You mean, the little ant on the floor?

I barfed at 1-based indexing for about a week, but now it is as natural as anything.

I would compare 0-based and 1-based indexing with whether you put semicolons at the end of each line or not. Either way doesn't really change the feel (semantics) of the language.

Also, fortan is 1-based, iirc, and a lot of numerical code is in fortan.

Oh, and many many beginning programmers and scientists have a hard time with 0-based indexing. Not sure why, but such you hear, so the choice is really not that odd.


The reason beginners have a hard time with 0 based indexing is that humans count from 1. Seriously, I've spent weeks trying to tell people "yeah, we want rows 4 and 5, so that's, uh, rows 3 and 4..." and they think it's nuts, and I now think they're right.


Right.
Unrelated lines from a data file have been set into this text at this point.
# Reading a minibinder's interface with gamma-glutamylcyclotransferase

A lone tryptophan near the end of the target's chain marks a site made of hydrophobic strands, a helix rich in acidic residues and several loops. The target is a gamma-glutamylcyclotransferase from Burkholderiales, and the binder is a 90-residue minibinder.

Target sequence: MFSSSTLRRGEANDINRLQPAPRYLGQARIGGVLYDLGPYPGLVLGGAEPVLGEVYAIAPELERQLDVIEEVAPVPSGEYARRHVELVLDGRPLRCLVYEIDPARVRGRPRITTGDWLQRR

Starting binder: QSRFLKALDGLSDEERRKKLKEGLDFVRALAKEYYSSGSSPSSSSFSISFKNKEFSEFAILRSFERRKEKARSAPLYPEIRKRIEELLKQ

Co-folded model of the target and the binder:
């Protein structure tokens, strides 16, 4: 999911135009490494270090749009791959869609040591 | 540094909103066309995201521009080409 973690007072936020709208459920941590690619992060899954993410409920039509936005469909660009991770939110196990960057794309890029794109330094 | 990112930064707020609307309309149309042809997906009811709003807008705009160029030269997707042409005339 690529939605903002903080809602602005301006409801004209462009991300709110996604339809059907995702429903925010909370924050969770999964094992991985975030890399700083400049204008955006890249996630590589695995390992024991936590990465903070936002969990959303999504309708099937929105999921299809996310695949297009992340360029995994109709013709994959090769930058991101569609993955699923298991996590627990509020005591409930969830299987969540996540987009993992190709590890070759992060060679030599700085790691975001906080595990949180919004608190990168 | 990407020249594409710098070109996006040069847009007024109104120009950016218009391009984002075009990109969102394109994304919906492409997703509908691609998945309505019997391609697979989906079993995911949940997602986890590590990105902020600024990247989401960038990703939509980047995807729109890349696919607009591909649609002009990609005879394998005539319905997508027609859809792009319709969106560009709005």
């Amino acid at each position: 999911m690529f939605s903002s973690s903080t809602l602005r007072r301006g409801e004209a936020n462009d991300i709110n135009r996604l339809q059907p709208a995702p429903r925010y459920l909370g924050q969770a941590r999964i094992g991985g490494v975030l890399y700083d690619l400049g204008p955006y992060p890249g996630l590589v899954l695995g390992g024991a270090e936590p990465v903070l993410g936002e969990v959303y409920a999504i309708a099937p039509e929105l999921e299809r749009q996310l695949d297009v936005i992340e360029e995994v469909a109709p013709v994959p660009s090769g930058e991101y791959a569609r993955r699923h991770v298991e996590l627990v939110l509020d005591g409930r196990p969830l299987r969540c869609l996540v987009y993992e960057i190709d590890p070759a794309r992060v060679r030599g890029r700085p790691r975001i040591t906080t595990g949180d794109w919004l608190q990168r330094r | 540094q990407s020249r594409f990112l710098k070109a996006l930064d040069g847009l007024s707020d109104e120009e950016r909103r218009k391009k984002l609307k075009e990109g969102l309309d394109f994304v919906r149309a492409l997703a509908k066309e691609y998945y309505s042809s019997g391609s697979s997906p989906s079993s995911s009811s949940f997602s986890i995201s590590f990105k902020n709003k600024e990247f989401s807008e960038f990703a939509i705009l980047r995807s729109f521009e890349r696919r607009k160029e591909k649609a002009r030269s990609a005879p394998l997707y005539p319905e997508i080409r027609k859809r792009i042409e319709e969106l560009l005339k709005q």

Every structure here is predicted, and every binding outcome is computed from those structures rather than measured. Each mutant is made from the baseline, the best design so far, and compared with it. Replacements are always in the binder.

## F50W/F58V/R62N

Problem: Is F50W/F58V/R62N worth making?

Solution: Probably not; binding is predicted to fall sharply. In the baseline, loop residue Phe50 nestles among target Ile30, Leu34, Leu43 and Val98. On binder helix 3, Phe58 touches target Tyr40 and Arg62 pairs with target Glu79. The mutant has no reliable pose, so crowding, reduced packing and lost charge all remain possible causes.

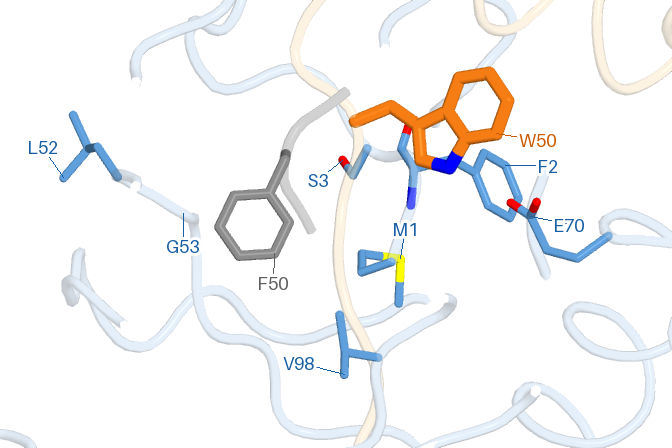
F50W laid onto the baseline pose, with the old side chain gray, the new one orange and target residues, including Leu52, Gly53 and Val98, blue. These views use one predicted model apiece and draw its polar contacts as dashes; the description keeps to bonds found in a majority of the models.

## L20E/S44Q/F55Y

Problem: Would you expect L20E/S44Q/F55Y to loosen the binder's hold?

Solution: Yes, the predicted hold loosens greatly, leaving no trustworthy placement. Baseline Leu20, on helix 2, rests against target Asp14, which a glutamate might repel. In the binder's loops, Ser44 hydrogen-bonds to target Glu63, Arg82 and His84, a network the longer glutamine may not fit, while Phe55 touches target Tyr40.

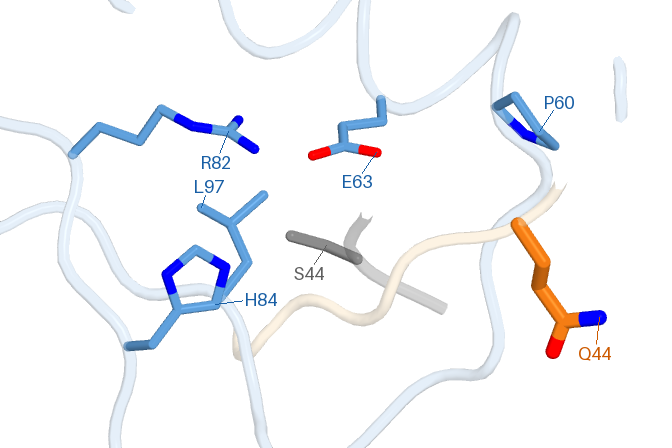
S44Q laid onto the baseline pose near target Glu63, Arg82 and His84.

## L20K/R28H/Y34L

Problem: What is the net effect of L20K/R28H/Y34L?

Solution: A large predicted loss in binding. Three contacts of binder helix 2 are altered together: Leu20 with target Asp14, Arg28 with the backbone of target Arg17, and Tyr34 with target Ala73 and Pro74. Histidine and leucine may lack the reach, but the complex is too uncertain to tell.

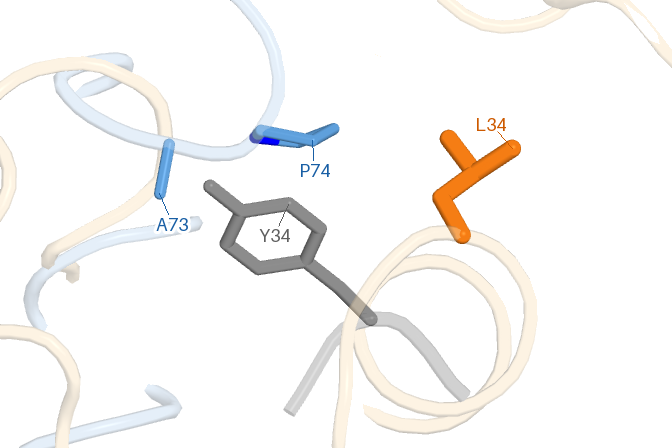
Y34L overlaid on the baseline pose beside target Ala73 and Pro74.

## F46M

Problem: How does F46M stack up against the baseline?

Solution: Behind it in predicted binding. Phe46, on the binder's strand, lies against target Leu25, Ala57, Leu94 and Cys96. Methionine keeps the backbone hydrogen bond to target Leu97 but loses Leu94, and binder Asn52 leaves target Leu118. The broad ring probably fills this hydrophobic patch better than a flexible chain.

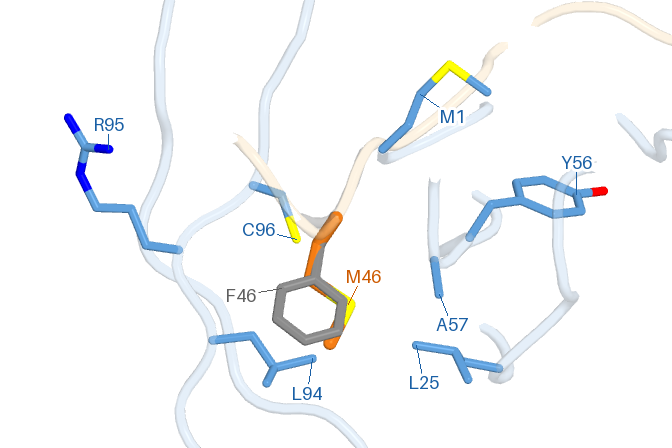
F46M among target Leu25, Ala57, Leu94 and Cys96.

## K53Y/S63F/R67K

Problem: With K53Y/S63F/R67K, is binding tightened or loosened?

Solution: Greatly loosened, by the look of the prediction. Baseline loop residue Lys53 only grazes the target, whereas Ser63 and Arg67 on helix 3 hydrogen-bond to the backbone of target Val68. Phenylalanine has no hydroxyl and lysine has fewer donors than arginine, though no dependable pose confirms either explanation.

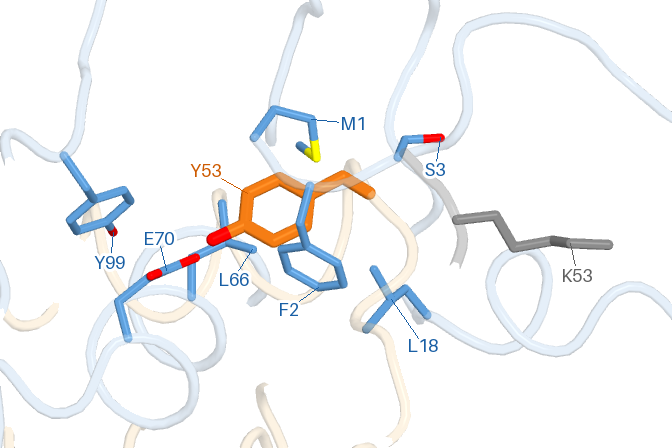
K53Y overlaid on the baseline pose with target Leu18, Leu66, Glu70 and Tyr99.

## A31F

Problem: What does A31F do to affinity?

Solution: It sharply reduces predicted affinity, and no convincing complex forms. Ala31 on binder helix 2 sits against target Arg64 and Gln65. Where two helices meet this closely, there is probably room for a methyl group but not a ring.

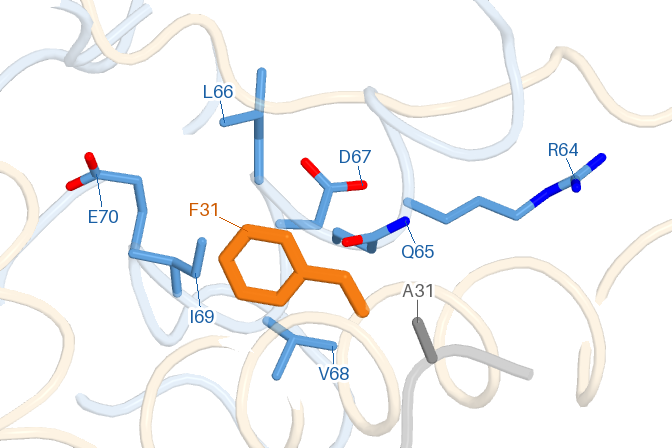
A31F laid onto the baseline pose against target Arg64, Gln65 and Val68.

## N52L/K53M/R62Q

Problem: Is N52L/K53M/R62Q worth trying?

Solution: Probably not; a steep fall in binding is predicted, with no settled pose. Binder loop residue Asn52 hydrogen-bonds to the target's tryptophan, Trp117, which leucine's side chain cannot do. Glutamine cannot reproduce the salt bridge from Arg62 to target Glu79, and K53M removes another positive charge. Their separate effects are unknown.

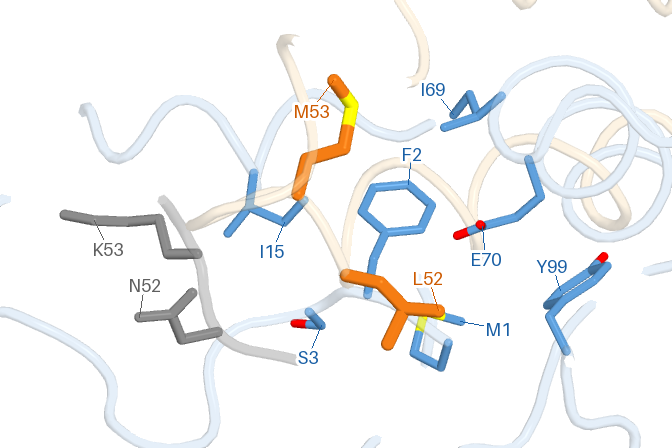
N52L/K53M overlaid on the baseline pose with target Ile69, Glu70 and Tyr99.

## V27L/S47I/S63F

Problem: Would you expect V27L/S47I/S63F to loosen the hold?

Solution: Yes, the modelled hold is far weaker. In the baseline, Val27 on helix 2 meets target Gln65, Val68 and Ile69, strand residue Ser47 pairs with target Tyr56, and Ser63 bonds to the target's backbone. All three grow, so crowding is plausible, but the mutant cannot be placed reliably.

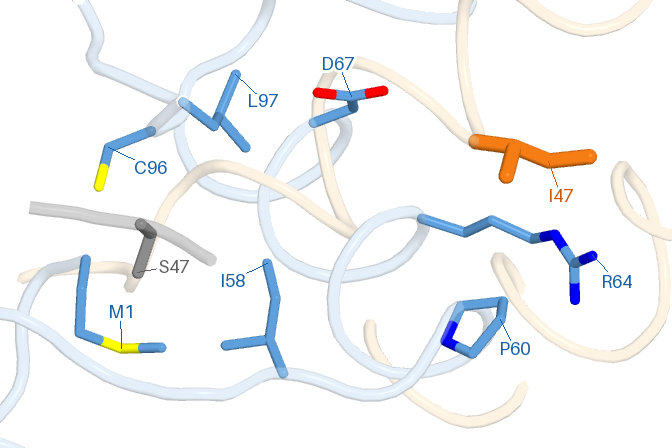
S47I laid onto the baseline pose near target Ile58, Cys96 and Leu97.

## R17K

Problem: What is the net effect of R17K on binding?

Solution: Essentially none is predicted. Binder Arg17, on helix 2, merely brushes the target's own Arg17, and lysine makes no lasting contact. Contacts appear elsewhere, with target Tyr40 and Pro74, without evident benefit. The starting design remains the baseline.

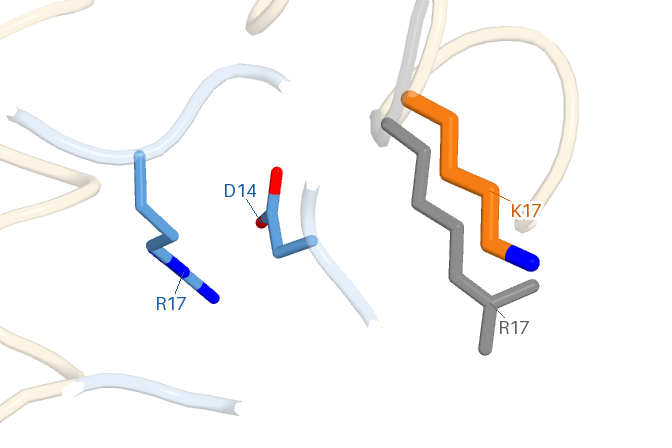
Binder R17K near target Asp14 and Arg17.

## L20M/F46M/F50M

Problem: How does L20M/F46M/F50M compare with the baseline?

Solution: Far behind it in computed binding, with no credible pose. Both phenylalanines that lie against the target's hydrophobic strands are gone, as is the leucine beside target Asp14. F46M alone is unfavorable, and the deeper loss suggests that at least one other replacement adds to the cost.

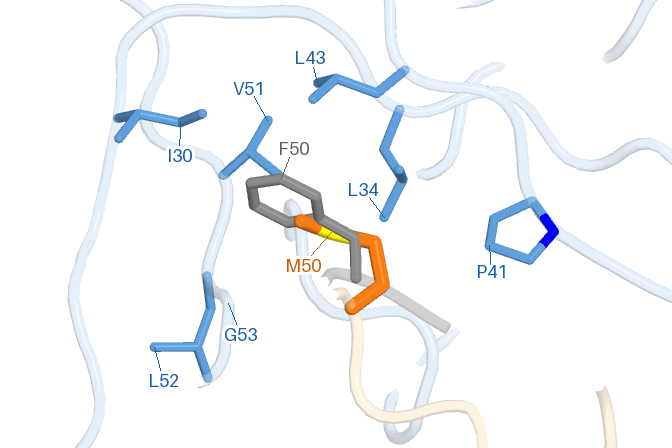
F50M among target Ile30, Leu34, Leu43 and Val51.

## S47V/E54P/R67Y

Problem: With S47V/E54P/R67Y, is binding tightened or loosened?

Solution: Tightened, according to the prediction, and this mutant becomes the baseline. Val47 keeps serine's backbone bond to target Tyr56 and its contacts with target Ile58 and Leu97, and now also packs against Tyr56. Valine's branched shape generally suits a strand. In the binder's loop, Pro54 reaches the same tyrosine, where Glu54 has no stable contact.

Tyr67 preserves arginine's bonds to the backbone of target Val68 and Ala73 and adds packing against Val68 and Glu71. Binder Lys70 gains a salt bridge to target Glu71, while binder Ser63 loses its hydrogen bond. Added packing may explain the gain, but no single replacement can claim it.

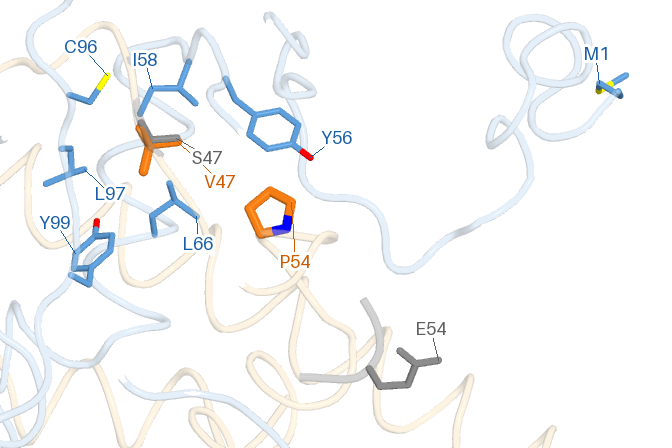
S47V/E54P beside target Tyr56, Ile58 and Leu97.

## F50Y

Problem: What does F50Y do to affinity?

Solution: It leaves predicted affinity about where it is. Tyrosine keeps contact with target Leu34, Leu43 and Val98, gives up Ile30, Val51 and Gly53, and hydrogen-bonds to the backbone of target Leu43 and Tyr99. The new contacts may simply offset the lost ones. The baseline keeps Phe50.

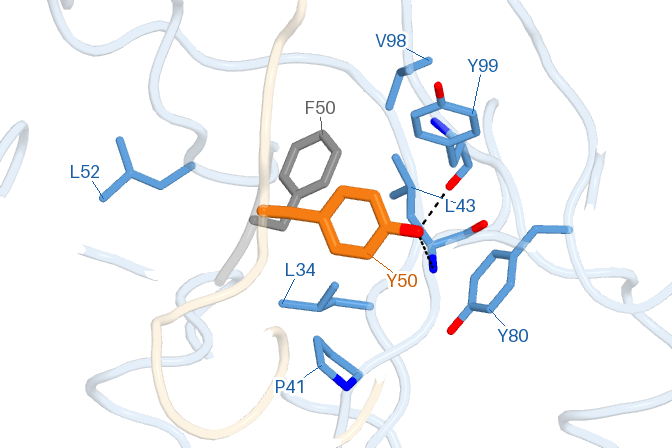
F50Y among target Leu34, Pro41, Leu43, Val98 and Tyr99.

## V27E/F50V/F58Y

Zero based indexing makes zero sense, unless you explain the underlying technical reason, that it’s an offset relative to a memory pointer (spend a week teaching pointers first!).

It makes sense in certain context (and in languages like C that have a low-level mental model). For scientific computing at a higher level of abstraction where the mental model of a multidimensional array is a tensor, and not a memory offset location, zero-based indices really get in the way


> Zero based indexing makes zero sense

The sensibility of the index choice is equal to the starting value of the index.


StarWars indexing makes 4 sense.


yupyupyup, you got it. :)


Precisely. Indexing makes sense in a context, and it is trivial in general to switch. This said, telling people that the first element they want is the "0th", is completely unnatural.


It really is a rather small elephant. It can be jarring at first (unless you think of R, MatLab and Bash), but then you just stop thinking about it because it legit doesn't matter.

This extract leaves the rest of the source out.